### TRY IT
All of the records shown below need to be copied with no differences.

### INPUT DATA
------------------------
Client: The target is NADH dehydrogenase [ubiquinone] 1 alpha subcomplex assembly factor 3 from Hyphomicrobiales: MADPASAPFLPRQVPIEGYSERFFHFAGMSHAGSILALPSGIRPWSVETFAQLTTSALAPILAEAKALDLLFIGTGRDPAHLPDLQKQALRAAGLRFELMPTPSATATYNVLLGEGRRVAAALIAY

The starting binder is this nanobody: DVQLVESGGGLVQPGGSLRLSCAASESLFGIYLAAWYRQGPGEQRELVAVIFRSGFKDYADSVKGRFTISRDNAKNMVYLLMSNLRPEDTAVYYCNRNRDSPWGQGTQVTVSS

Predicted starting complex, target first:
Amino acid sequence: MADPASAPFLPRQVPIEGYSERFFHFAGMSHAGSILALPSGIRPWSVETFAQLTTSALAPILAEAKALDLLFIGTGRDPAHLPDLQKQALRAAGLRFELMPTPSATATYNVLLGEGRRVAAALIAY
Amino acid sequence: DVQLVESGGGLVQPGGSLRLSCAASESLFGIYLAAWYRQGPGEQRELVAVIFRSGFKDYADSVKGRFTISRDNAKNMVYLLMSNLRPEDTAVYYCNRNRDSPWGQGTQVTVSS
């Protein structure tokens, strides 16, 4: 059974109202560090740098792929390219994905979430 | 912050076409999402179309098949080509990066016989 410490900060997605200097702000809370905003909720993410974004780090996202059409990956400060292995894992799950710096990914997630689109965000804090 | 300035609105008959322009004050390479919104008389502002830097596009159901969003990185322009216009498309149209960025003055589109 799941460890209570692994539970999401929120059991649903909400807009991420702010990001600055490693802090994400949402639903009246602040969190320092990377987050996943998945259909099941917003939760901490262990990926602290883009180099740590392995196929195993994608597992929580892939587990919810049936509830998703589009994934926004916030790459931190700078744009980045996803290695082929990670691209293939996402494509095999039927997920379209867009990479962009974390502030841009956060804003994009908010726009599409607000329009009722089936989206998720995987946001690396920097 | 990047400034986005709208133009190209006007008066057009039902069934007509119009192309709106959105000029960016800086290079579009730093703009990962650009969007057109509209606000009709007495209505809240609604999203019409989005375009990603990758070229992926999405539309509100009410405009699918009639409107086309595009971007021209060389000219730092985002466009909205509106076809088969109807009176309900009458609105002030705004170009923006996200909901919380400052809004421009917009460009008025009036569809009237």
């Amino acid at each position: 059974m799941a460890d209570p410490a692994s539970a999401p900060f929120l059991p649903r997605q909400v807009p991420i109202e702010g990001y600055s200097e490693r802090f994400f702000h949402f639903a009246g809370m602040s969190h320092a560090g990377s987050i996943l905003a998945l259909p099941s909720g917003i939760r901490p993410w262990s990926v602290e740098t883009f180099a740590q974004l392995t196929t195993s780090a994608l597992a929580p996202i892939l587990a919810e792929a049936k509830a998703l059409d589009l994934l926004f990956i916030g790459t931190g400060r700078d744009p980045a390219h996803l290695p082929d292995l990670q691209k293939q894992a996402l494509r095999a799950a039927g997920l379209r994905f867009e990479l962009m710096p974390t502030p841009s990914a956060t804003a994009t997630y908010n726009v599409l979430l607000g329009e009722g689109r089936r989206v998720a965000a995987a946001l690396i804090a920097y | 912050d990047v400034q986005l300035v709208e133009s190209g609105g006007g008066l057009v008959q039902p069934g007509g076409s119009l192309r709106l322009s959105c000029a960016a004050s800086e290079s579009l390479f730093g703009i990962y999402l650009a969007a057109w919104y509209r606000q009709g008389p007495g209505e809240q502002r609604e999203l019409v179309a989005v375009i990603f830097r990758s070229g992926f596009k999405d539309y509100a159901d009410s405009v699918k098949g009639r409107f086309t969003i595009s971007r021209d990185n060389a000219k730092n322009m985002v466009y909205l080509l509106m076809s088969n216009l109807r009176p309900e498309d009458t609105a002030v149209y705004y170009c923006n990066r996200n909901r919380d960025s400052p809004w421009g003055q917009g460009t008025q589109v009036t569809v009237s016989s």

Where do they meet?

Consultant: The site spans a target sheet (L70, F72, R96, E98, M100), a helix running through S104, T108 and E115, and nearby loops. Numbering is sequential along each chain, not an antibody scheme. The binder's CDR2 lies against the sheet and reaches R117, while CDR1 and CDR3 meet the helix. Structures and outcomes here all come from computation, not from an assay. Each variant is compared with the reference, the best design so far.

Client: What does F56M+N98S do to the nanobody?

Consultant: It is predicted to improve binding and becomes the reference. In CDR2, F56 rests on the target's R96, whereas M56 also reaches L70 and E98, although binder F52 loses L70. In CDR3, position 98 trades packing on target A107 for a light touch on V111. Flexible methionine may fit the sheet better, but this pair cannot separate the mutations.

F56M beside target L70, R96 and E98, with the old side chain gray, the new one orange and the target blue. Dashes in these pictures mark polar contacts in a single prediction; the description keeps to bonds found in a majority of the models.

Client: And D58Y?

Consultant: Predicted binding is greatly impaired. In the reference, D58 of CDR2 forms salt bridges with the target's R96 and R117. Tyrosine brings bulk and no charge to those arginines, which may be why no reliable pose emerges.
------------------------
### SOLUTION
Client: The target is NADH dehydrogenase [ubiquinone] 1 alpha subcomplex assembly factor 3 from Hyphomicrobiales: MADPASAPFLPRQVPIEGYSERFFHFAGMSHAGSILALPSGIRPWSVETFAQLTTSALAPILAEAKALDLLFIGTGRDPAHLPDLQKQALRAAGLRFELMPTPSATATYNVLLGEGRRVAAALIAY

The starting binder is this nanobody: DVQLVESGGGLVQPGGSLRLSCAASESLFGIYLAAWYRQGPGEQRELVAVIFRSGFKDYADSVKGRFTISRDNAKNMVYLLMSNLRPEDTAVYYCNRNRDSPWGQGTQVTVSS

Predicted starting complex, target first:
Amino acid sequence: MADPASAPFLPRQVPIEGYSERFFHFAGMSHAGSILALPSGIRPWSVETFAQLTTSALAPILAEAKALDLLFIGTGRDPAHLPDLQKQALRAAGLRFELMPTPSATATYNVLLGEGRRVAAALIAY
Amino acid sequence: DVQLVESGGGLVQPGGSLRLSCAASESLFGIYLAAWYRQGPGEQRELVAVIFRSGFKDYADSVKGRFTISRDNAKNMVYLLMSNLRPEDTAVYYCNRNRDSPWGQGTQVTVSS
């Protein structure tokens, strides 16, 4: 059974109202560090740098792929390219994905979430 | 912050076409999402179309098949080509990066016989 410490900060997605200097702000809370905003909720993410974004780090996202059409990956400060292995894992799950710096990914997630689109965000804090 | 300035609105008959322009004050390479919104008389502002830097596009159901969003990185322009216009498309149209960025003055589109 799941460890209570692994539970999401929120059991649903909400807009991420702010990001600055490693802090994400949402639903009246602040969190320092990377987050996943998945259909099941917003939760901490262990990926602290883009180099740590392995196929195993994608597992929580892939587990919810049936509830998703589009994934926004916030790459931190700078744009980045996803290695082929990670691209293939996402494509095999039927997920379209867009990479962009974390502030841009956060804003994009908010726009599409607000329009009722089936989206998720995987946001690396920097 | 990047400034986005709208133009190209006007008066057009039902069934007509119009192309709106959105000029960016800086290079579009730093703009990962650009969007057109509209606000009709007495209505809240609604999203019409989005375009990603990758070229992926999405539309509100009410405009699918009639409107086309595009971007021209060389000219730092985002466009909205509106076809088969109807009176309900009458609105002030705004170009923006996200909901919380400052809004421009917009460009008025009036569809009237």
């Amino acid at each position: 059974m799941a460890d209570p410490a692994s539970a999401p900060f929120l059991p649903r997605q909400v807009p991420i109202e702010g990001y600055s200097e490693r802090f994400f702000h949402f639903a009246g809370m602040s969190h320092a560090g990377s987050i996943l905003a998945l259909p099941s909720g917003i939760r901490p993410w262990s990926v602290e740098t883009f180099a740590q974004l392995t196929t195993s780090a994608l597992a929580p996202i892939l587990a919810e792929a049936k509830a998703l059409d589009l994934l926004f990956i916030g790459t931190g400060r700078d744009p980045a390219h996803l290695p082929d292995l990670q691209k293939q894992a996402l494509r095999a799950a039927g997920l379209r994905f867009e990479l962009m710096p974390t502030p841009s990914a956060t804003a994009t997630y908010n726009v599409l979430l607000g329009e009722g689109r089936r989206v998720a965000a995987a946001l690396i804090a920097y | 912050d990047v400034q986005l300035v709208e133009s190209g609105g006007g008066l057009v008959q039902p069934g007509g076409s119009l192309r709106l322009s959105c000029a960016a004050s800086e290079s579009l390479f730093g703009i990962y999402l650009a969007a057109w919104y509209r606000q009709g008389p007495g209505e809240q502002r609604e999203l019409v179309a989005v375009i990603f830097r990758s070229g992926f596009k999405d539309y509100a159901d009410s405009v699918k098949g009639r409107f086309t969003i595009s971007r021209d990185n060389a000219k730092n322009m985002v466009y909205l080509l509106m076809s088969n216009l109807r009176p309900e498309d009458t609105a002030v149209y705004y170009c923006n990066r996200n909901r919380d960025s400052p809004w421009g003055q917009g460009t008025q589109v009036t569809v009237s016989s």

Where do they meet?

Consultant: The site spans a target sheet (L70, F72, R96, E98, M100), a helix running through S104, T108 and E115, and nearby loops. Numbering is sequential along each chain, not an antibody scheme. The binder's CDR2 lies against the sheet and reaches R117, while CDR1 and CDR3 meet the helix. Structures and outcomes here all come from computation, not from an assay. Each variant is compared with the reference, the best design so far.

Client: What does F56M+N98S do to the nanobody?

Consultant: It is predicted to improve binding and becomes the reference. In CDR2, F56 rests on the target's R96, whereas M56 also reaches L70 and E98, although binder F52 loses L70. In CDR3, position 98 trades packing on target A107 for a light touch on V111. Flexible methionine may fit the sheet better, but this pair cannot separate the mutations.

F56M beside target L70, R96 and E98, with the old side chain gray, the new one orange and the target blue. Dashes in these pictures mark polar contacts in a single prediction; the description keeps to bonds found in a majority of the models.

Client: And D58Y?

Consultant: Predicted binding is greatly impaired. In the reference, D58 of CDR2 forms salt bridges with the target's R96 and R117. Tyrosine brings bulk and no charge to those arginines, which may be why no reliable pose emerges.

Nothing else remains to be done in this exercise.